MANILA, Philippines - As the number of jobless Filipino nurses rise, the government has suggested alternative jobs in the business process outsourcing (BPO) and insurance businesses.

In an interview with reporters, Department of Trade and Industry (DTI) Assistant Secretary Felicitas A. Reyes said American insurance giant Aetna Insurance has put up a BPO firm that employs seasoned nurses.

Reyes explained the company is not an ordinary BPO operation because the nurses will be approving insurance claims. In the United States, the nurses approve the insurance claims in hospitals.

The nurses will be given the data and the authority to approve. However, Reyes explained that the nurses cannot decline the claim since under US laws, only doctors are allowed to disapprove claims.

Aetna Insurance has an existing facility in the SM Mall of Asia (MOA).

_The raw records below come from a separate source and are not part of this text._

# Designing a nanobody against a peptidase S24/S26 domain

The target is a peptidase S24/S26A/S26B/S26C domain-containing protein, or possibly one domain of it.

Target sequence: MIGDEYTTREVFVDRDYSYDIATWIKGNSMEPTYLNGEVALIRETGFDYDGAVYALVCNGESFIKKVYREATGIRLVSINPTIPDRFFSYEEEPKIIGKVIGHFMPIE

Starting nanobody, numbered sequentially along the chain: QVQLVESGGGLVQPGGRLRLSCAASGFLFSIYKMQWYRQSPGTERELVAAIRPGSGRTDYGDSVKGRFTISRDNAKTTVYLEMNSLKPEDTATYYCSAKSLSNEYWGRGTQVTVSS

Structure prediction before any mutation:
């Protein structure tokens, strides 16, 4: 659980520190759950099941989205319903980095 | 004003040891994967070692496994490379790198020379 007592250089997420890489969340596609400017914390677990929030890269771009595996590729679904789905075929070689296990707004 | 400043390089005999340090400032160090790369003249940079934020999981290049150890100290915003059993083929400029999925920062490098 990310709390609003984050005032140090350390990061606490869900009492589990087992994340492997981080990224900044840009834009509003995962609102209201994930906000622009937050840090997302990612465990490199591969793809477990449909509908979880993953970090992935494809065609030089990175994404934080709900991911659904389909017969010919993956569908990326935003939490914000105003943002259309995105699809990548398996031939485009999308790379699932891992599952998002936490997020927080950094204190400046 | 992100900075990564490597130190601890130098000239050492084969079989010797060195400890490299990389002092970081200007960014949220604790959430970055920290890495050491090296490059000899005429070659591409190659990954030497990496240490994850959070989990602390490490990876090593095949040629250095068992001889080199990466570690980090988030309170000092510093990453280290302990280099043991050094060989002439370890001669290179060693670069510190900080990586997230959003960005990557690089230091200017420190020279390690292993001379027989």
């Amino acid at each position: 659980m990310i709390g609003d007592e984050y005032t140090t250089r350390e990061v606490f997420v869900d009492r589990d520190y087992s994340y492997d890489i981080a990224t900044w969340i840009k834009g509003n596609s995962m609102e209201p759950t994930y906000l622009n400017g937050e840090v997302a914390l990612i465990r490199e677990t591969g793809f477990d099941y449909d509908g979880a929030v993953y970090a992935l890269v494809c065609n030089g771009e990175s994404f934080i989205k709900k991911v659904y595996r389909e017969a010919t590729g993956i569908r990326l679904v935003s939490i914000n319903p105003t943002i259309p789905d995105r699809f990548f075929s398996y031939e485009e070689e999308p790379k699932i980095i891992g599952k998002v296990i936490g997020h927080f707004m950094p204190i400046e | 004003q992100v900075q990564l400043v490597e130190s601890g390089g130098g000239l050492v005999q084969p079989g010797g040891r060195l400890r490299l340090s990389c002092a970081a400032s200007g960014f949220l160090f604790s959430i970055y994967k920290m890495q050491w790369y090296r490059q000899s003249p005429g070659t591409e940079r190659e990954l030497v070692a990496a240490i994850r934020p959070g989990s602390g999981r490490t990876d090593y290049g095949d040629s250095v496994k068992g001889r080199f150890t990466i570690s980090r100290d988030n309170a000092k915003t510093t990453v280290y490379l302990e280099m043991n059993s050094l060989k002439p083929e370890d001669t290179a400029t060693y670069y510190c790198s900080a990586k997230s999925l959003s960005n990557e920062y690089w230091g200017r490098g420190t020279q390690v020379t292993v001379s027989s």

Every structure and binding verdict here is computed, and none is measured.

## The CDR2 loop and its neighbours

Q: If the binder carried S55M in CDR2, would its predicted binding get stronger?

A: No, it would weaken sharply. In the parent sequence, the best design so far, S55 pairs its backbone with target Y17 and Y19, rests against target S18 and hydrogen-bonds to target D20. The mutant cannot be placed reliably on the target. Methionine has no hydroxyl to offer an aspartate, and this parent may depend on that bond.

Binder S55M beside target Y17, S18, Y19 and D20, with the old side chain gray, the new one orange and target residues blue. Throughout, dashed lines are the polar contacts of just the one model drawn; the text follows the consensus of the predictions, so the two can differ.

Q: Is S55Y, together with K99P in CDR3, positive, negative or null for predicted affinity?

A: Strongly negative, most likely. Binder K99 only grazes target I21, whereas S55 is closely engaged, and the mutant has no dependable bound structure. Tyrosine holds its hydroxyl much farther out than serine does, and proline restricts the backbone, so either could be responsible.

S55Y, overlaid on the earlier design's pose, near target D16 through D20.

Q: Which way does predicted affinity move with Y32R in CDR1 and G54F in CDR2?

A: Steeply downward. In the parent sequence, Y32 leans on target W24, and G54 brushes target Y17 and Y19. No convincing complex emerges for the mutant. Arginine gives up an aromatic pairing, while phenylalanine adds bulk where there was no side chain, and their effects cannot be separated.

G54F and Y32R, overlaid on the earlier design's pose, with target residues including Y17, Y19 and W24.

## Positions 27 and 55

It now employs 250 nurses and is expected to expand this number to 1,000 in the coming years.

Aetna offers a broad range of traditional and consumer-directed health insurance products and related services, including medical, pharmacy, dental, behavioral health, group life and disability plans, and medical management capabilities and health care management services for Medicaid plans. Its customers include employer groups, individuals, college students, part-time and hourly workers, health plans, governmental units, government-sponsored plans, labor groups and expatriates.

Earlier, the Philippine Nurses Association (PNA) said hundreds of thousands of nurses remain jobless because of a saturated market and expressed hope that those who enroll in nursing this school year would do so for love of the profession.

“Since three years ago, there are some 287,000 nurses who are either unemployed or underemployed. There are so many nurses now who are working outside the health sector,” PNA president Dr. Teresita Barcelo said.

She said nursing students should not be in it for the money but to serve patients.

“We are not discouraging them from taking up nursing. We need nurses. But we just hope that their intention in going into nursing is not to go abroad but to take care of patients,” she said.

The past decade saw the mushrooming of nursing schools– many of them substandard – in the Philippines, owing to the demand for nurses in other countries. Even doctors joined the bandwagon and also took up nursing.

Barcelo noted that the industry eventually became saturated.

Many countries, on the other hand, had imposed stricter rules on hiring foreign nurses, leaving many Filipino nurses jobless.